National park in Bosnia and Herzegovina

Drina National Park is the fourth national park in Bosnia and Herzegovina, and the third in Republika Srpska. It was founded in 2017. The nearest town is Srebrenica. It is located on the other side of the Drina in relation to Tara National Park in Serbia.

== Geomorphology ==
Geomorphological specifics are related to the chine — canyon valley of the Drina river and its tributaries. The gorge — canyon valley of the Drina is most pronounced at the mouth Crni Potok, where the maximum depth of the canyon is 976 meters. Crni potok has a spring at more than 1,100 meters above sea level and after only 6 km of flow to the mouth of the Drina overcomes a fall of more than 800 meters.

== Biodiversity ==
Plant species characteristic of the Drina National Park are Serbian spruce (Picea omorika), endemic species of brown knapweed (Centaurea jacea), which with Edraianthus jugoslavicus, Daphne malyana and Sesleria tenuifolia builds communities of endemic character.

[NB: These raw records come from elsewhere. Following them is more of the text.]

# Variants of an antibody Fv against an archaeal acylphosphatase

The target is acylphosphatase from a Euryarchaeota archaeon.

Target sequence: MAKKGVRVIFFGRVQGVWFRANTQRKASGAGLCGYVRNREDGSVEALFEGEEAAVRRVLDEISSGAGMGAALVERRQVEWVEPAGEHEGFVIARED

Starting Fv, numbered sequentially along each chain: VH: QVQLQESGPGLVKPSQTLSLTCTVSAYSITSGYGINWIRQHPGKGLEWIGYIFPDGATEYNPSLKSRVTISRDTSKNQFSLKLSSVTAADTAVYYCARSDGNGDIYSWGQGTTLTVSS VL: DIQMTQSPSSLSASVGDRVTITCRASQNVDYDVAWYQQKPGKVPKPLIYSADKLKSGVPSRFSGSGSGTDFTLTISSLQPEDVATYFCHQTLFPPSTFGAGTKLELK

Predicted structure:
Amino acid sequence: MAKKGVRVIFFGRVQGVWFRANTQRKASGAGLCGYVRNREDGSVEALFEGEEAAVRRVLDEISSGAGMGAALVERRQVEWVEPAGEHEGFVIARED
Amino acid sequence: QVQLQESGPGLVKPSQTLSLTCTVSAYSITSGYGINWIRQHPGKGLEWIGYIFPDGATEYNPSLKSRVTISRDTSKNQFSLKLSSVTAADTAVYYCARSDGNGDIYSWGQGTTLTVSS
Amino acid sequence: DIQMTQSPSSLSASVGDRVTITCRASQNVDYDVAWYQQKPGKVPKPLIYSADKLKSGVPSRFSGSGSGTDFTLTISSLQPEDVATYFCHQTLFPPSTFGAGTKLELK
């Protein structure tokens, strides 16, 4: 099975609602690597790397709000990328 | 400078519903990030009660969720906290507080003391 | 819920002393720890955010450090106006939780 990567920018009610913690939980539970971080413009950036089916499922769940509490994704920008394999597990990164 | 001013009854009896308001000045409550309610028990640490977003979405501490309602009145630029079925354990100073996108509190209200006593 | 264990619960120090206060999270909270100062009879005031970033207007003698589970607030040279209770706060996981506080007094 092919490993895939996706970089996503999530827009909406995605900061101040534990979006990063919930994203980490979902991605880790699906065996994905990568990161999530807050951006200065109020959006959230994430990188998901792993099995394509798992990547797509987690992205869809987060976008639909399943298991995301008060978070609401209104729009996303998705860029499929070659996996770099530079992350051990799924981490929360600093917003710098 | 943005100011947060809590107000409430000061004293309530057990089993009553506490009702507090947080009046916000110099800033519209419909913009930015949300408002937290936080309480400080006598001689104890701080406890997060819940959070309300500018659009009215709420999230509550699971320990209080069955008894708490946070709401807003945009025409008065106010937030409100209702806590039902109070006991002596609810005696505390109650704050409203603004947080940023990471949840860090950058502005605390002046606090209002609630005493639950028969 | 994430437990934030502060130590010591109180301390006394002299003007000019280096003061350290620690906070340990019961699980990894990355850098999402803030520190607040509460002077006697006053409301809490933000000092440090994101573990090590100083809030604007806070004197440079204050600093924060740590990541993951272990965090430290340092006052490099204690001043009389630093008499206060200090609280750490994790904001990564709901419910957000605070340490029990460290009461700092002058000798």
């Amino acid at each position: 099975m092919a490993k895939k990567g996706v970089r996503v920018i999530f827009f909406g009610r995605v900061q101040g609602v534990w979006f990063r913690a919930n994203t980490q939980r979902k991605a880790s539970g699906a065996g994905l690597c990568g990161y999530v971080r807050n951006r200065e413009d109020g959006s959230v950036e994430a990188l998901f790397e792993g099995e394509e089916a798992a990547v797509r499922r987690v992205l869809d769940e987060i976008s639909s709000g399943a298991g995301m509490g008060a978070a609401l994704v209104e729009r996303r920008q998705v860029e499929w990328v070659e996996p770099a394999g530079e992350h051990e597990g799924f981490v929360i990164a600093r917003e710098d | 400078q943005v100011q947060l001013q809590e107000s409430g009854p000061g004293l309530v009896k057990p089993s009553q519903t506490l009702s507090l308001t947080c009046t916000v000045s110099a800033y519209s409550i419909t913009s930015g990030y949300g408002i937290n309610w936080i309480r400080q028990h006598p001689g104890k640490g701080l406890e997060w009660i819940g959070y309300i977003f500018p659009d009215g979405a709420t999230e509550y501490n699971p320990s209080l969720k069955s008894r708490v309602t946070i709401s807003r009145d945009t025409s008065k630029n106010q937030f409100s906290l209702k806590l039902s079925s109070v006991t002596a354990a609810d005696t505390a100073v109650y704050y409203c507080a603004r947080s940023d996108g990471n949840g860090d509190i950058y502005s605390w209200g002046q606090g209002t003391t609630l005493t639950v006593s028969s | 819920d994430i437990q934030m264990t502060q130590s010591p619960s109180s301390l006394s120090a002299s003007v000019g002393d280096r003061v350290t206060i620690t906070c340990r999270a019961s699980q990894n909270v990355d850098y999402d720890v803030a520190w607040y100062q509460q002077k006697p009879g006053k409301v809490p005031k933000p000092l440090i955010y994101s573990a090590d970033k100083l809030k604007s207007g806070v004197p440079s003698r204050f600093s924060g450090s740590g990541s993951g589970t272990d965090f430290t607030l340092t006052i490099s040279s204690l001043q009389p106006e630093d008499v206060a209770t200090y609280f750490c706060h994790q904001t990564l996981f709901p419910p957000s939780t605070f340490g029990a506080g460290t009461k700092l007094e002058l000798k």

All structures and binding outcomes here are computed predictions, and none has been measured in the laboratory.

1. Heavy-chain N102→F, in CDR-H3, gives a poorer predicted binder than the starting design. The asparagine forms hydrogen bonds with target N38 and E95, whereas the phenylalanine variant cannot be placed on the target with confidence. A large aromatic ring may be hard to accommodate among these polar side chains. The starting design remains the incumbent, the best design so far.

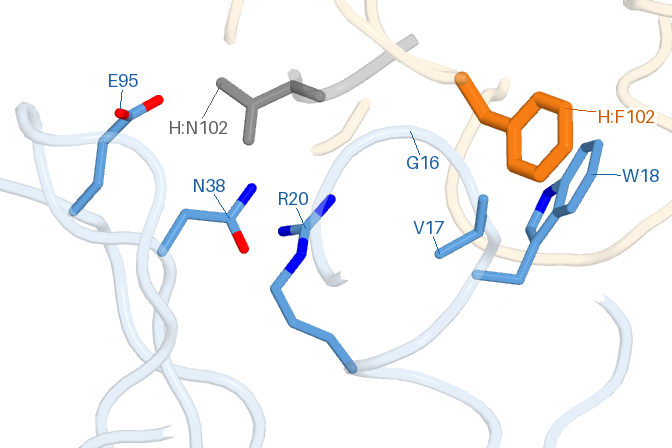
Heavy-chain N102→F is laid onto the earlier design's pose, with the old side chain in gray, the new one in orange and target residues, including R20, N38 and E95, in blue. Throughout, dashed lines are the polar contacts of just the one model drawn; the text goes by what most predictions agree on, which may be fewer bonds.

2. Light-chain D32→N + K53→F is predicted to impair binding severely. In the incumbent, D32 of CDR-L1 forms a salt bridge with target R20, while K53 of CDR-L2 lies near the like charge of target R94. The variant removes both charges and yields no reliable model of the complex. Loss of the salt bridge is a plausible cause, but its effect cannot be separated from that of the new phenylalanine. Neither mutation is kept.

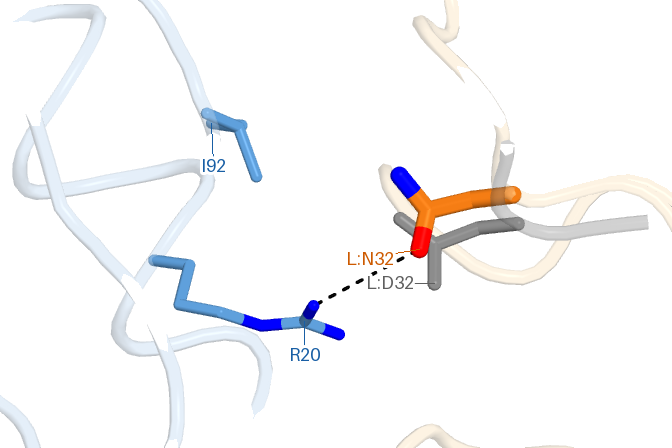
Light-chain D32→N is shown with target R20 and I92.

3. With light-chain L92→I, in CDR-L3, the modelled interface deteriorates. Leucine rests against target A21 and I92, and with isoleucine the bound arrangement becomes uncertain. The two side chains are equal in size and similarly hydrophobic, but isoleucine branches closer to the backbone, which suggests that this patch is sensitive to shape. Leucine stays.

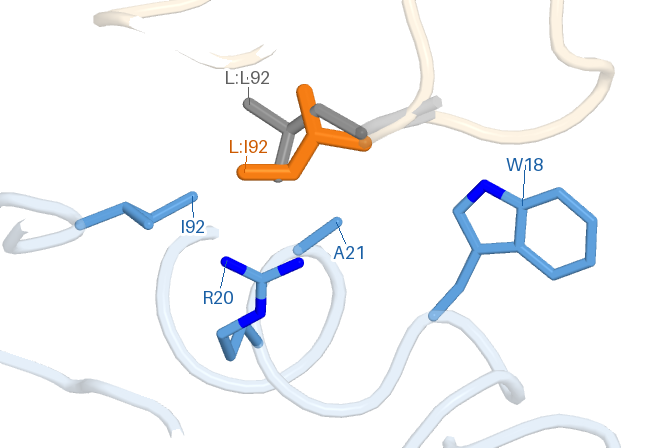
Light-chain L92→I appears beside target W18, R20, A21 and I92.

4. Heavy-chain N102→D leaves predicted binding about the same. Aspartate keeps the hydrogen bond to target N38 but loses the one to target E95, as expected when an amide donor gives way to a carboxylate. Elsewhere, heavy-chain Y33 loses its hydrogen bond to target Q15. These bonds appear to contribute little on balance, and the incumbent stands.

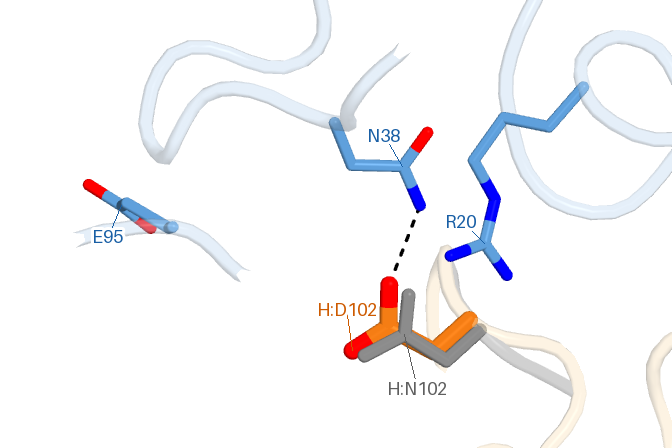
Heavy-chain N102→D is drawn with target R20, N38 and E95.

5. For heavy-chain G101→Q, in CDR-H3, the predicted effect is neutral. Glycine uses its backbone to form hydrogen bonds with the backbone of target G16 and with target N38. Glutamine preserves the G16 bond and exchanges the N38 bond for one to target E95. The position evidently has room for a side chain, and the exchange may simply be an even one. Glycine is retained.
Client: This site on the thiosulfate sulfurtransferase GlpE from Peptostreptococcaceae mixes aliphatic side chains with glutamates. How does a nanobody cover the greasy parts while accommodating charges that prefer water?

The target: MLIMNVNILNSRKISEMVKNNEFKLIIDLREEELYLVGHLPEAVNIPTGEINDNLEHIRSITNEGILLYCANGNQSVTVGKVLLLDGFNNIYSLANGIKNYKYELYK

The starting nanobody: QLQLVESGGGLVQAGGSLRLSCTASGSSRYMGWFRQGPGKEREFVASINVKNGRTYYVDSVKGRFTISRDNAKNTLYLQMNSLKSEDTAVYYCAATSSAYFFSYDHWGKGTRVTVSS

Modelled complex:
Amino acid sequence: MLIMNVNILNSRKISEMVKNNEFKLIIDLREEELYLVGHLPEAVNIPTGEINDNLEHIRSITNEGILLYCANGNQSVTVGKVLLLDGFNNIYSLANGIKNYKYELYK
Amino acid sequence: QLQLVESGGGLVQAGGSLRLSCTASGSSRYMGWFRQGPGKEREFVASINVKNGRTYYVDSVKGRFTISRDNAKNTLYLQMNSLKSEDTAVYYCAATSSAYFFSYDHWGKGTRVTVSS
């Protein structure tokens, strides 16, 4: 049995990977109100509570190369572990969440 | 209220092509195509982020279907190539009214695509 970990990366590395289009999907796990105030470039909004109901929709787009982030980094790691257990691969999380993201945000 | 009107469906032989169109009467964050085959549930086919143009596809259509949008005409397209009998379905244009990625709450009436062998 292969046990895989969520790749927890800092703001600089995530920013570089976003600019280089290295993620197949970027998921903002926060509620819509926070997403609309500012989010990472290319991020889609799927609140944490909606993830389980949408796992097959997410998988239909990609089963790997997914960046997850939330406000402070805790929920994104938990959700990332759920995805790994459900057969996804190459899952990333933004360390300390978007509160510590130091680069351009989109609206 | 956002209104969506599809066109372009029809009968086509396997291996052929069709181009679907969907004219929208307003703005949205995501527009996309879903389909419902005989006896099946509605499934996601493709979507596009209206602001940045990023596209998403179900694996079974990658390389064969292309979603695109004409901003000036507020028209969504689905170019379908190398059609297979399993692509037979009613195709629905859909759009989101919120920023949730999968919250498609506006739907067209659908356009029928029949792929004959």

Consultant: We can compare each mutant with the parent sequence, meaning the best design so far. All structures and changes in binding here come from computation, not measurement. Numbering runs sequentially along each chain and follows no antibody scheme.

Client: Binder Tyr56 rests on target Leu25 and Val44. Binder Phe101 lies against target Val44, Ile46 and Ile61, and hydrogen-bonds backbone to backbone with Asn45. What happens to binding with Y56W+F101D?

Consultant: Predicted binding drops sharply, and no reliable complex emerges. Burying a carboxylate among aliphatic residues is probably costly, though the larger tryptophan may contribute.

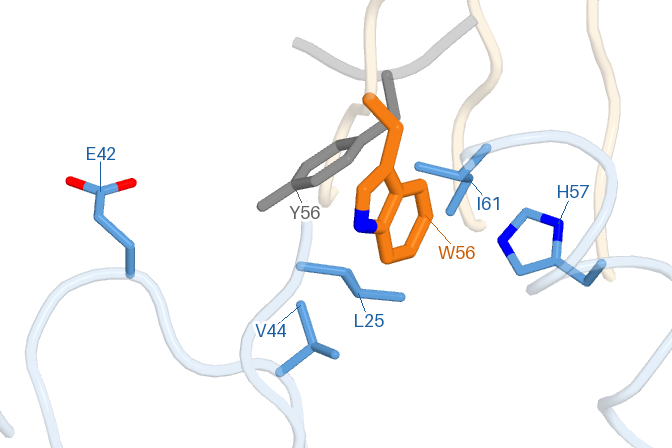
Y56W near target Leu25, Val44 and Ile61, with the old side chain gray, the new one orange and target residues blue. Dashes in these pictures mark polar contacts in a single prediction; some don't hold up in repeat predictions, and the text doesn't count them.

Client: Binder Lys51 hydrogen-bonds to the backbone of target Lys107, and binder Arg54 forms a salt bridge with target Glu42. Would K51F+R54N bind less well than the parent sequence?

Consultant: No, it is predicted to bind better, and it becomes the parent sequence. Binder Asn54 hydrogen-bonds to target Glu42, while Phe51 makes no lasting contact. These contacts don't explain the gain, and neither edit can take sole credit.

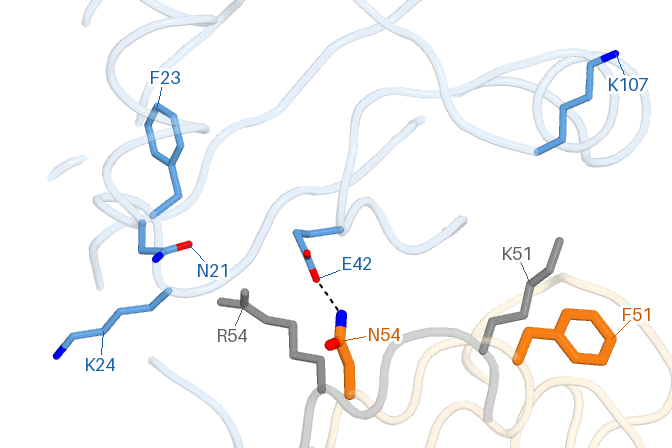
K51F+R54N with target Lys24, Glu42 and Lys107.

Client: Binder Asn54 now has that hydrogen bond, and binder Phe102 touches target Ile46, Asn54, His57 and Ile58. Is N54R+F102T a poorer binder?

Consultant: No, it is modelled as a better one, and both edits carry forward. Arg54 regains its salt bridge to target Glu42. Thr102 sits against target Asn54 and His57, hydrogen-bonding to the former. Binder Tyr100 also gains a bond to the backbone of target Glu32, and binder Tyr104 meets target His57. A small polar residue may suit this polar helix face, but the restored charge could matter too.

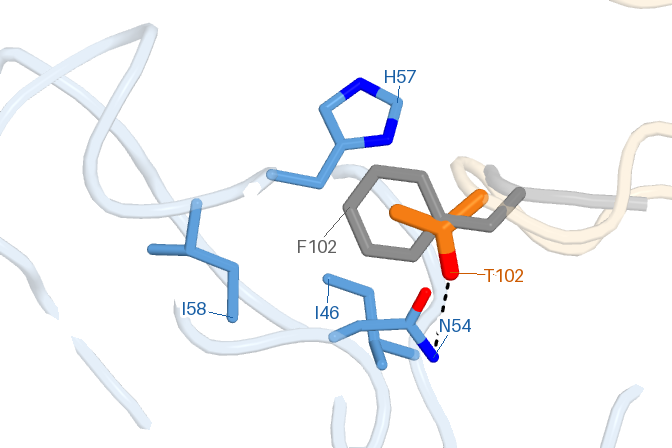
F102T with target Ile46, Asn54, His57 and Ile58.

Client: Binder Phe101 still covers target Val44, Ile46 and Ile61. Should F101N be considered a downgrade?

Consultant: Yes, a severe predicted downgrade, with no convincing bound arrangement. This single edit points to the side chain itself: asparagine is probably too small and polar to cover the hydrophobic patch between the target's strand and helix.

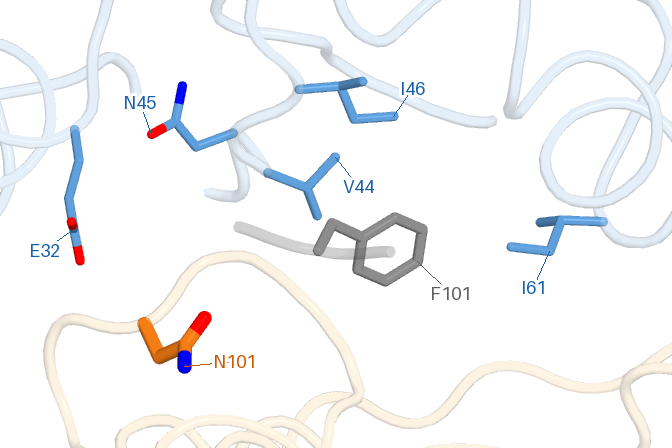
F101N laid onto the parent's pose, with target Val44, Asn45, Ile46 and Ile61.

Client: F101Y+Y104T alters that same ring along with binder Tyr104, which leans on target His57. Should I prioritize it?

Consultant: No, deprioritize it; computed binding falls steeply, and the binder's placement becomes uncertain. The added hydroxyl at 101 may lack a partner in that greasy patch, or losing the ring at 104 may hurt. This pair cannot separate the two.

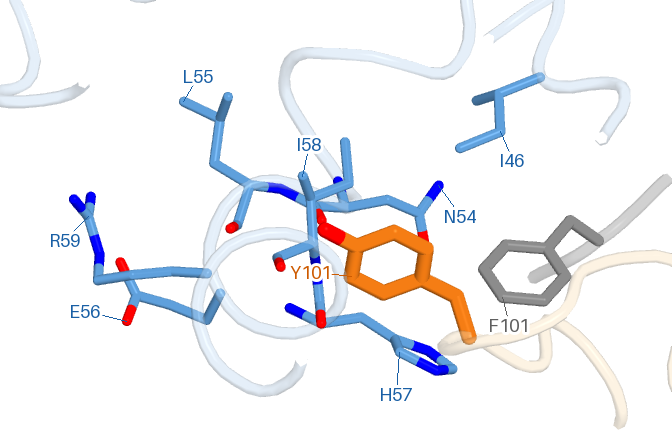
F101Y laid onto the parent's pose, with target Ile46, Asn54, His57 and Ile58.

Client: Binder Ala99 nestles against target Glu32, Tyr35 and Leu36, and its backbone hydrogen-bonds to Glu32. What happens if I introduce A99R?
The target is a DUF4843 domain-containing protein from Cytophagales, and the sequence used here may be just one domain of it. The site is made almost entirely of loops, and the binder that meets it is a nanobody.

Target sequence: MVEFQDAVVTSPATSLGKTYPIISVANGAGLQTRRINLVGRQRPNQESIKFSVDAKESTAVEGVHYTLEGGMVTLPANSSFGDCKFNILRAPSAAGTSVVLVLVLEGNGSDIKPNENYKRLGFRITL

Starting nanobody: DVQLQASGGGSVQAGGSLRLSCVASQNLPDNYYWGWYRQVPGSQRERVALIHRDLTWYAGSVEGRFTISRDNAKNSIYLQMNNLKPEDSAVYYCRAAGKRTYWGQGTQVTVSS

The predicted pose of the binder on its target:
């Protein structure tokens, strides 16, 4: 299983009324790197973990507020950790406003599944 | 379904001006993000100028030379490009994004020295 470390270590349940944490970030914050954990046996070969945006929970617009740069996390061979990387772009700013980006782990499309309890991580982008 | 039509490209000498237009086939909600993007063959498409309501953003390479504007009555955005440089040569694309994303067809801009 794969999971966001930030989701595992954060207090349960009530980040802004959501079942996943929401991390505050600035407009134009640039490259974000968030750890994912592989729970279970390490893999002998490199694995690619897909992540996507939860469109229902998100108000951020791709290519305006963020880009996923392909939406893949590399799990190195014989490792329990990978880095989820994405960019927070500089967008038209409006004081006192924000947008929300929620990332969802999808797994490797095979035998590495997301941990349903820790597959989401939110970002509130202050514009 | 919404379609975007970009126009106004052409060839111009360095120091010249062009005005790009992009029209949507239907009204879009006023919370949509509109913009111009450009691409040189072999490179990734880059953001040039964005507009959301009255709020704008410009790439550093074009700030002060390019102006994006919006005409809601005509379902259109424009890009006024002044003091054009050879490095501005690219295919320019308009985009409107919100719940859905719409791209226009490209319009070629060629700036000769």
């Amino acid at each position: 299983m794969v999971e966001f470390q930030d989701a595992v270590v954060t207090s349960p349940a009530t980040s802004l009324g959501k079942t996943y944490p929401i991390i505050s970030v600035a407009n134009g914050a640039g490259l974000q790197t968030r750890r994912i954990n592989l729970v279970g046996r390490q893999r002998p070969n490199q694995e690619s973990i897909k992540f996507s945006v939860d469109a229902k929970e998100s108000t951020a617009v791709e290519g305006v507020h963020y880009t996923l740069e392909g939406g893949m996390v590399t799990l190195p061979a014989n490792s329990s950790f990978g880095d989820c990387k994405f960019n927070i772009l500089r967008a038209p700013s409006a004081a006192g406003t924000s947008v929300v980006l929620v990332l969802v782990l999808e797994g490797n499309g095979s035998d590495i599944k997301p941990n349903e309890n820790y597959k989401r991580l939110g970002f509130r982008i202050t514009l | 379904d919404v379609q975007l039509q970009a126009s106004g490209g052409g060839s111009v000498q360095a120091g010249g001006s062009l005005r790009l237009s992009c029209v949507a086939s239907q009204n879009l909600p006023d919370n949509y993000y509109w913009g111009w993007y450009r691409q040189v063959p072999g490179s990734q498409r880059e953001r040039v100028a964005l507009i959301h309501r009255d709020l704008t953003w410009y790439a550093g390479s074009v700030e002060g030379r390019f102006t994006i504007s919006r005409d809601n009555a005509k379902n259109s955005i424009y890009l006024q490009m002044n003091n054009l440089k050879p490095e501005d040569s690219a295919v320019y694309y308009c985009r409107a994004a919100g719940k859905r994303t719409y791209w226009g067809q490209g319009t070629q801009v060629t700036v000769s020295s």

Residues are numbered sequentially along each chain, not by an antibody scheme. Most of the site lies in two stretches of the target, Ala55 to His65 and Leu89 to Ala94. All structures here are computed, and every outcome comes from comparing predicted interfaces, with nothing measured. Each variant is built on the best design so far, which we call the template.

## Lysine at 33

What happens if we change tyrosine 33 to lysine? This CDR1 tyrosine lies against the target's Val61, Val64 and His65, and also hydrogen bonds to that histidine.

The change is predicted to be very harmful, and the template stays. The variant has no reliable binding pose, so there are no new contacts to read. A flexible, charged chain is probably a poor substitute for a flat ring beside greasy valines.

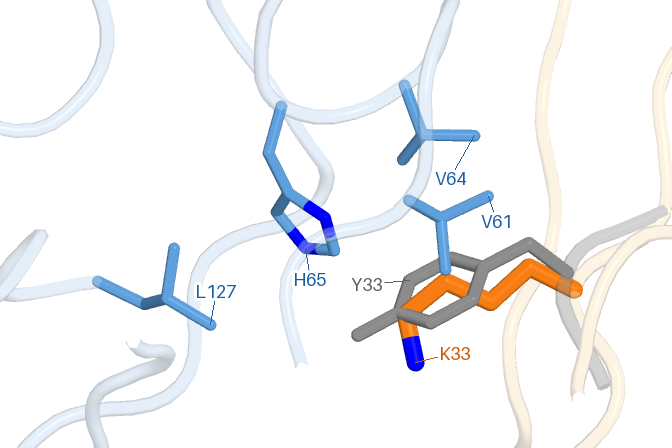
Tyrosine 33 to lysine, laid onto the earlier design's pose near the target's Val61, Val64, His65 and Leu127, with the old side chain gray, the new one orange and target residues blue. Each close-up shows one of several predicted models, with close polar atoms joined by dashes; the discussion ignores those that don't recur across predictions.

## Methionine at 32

Particularly important animal species are brown bear (Ursus arctos), chamois (Rupicapra rupicapra) and golden eagle (Aquila chrysaetos).

== History ==
Historically, the National Park belongs to a geographical area called Osat, which was once an administrative unit. In the last century, the Osat area was known for its excellent builders - dungeons and specific architectural endeavors, about which Ivo Andrić wrote in the short story "Osatičani". Numerous buildings (log cabins) in Serbia and Bosnia and Herzegovina testify to their skill. In mutual communication, the builders used the "Osijek language" locally known as the Banja Luka or Dundjer language.

In the area of this park there is Skelani Archaeological Site spread over several localities. It has been declared a National Monument of Bosnia and Herzegovina, a consists of Roman settlement, two early Christian basilicas, graves within it and movable finds located in the National Museum in Sarajevo and the Archaeological Museum "Roman Municipality" in Skelani.